Sebab, AS sendiri menghadapi risiko yang tidak kecil. Dalam jajak pendapat terpisah, konsensus pasar yang dihimpun Reuters memperkirakan imbal hasil (yield) obligasi pemerintah AS masih akan mengalami inversi, yaitu yield tenor jangka panjang lebih rendah ketimbang jangka pendek. 

Inverted yield merupakan pertanda awal terjadinya resesi, karena investor menilai risiko jangka pendek lebih besar ketimbang jangka panjang. Bahkan pelaku pasar memperkirakan resesi bisa terjadi pada 2020. 

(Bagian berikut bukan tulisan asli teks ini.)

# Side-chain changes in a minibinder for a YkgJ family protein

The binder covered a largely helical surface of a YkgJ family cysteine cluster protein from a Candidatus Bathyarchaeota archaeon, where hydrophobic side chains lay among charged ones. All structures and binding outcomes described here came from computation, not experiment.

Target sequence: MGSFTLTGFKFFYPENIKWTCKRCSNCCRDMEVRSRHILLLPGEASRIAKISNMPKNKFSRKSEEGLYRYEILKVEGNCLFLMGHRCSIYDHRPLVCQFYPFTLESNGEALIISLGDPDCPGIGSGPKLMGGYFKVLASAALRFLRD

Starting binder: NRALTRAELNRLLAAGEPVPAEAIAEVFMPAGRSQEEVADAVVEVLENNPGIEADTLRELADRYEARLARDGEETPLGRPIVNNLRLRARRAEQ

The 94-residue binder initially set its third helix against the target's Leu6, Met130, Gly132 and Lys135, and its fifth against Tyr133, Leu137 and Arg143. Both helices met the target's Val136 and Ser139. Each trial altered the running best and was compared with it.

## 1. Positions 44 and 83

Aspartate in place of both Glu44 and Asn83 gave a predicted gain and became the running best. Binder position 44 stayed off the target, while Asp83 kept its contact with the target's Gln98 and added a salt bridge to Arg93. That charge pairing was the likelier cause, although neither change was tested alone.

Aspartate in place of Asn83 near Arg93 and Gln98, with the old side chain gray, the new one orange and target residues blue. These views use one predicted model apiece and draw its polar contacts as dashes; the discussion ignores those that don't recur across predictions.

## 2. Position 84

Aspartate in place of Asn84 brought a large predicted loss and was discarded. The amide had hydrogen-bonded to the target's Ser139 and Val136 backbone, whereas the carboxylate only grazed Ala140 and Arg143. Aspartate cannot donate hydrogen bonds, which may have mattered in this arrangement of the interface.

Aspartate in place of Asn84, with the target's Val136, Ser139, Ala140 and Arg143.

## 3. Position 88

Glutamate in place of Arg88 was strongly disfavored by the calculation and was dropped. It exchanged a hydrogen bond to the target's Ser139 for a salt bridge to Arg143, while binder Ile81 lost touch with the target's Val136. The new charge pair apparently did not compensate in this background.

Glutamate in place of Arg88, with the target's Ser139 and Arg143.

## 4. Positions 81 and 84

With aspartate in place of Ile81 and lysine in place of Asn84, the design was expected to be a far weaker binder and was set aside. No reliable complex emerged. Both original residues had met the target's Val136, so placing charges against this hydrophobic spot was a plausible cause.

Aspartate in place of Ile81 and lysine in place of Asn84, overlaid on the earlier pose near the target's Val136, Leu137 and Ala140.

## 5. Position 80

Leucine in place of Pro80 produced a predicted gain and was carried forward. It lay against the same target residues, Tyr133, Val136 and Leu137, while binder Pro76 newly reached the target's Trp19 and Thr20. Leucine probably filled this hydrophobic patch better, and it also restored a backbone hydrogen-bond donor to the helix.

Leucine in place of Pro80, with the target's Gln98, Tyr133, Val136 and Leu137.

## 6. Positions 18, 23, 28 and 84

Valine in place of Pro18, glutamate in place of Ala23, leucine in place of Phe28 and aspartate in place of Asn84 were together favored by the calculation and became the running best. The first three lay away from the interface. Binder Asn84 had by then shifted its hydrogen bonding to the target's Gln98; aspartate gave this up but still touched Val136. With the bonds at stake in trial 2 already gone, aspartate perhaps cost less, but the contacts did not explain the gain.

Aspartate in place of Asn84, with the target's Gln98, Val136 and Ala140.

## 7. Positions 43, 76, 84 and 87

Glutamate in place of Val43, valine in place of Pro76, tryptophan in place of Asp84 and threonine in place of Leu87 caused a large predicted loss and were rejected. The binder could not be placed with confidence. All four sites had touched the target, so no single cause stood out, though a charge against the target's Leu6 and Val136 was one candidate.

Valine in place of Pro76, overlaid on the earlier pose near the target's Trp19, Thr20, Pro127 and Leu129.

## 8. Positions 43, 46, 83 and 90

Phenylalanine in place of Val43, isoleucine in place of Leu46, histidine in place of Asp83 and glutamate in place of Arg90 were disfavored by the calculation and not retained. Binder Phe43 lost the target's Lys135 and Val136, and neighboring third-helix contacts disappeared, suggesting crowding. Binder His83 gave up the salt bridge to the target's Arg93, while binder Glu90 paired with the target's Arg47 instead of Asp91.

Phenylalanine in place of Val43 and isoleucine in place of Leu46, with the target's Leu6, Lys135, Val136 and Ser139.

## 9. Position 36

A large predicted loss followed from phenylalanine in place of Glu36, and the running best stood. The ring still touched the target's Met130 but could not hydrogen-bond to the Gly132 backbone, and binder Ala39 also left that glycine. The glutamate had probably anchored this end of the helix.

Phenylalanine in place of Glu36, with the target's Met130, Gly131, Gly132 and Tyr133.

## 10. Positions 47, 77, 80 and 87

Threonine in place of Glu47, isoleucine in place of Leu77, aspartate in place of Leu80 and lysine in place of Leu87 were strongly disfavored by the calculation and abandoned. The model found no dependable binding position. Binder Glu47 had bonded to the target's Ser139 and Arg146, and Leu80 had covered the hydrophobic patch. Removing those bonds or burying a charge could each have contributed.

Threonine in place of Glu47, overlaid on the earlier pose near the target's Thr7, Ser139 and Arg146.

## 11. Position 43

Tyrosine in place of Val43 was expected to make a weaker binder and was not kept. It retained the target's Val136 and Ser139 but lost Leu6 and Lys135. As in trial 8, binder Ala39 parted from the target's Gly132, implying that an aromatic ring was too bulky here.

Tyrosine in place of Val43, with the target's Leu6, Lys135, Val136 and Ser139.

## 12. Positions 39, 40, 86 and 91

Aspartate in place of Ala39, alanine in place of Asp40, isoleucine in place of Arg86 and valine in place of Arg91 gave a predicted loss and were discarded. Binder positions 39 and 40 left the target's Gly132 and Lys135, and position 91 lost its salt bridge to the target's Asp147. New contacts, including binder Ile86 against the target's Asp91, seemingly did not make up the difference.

Tidak hanya AS, ekonomi global juga berpotensi melambat pada 2019. Dana Moneter Internasional (IMF) memperkirakan ekonomi global tumbuh 3,7% tahun depan, melambat dibandingkan proyeksi sebelumnya yaitu 3,9%. Sementara Organisasi Kerja Sama Ekonomi dan Pembangunan (OECD) memperkirakan pertumbuhan ekonomi dunia tahun ini di kisaran 3,7%, dan tahun depan melambat menjadi 3,5%. 

Oleh karena itu, kebutuhan untuk mengencangkan kebijakan moneter menjadi kurang relevan. Di tengah risiko yang begitu besar, pengetatan kebijakan moneter bukan langkah yang bijak. 

Artinya, ke depan dolar AS akan menjadi kurang menarik karena kebijakan moneter yang tidak tidak lagi ketat. Investor pun mulai melepas mata uang ini, sehingga nilainya melemah. Situasi ini mampu dimanfaatkan oleh rupiah cs di Asia untuk mencetak penguatan. 


(BERLANJUT KE HALAMAN 3)


Namun tentu ada faktor lain yang membuat rupiah melesat menjadi yang terbaik di Asia. Sepertinya faktor tersebut adalah harga minyak.  

Dini hari tadi, harga minyak jenis brent sempat anjlok di kisaran 5% sementara light sweet jatuh sekitar 7%. Sejak awal Oktober, brent sudah amblas 33,41% dan light sweet ambrol 37,94%. 

 


Sepertinya harga minyak masih akan dalam tren turun. Sebab, seperti yang sudah disinggung sebelumnya, ekonomi dunia akan melambat sehingga permintaan energi akan ikut berkurang. 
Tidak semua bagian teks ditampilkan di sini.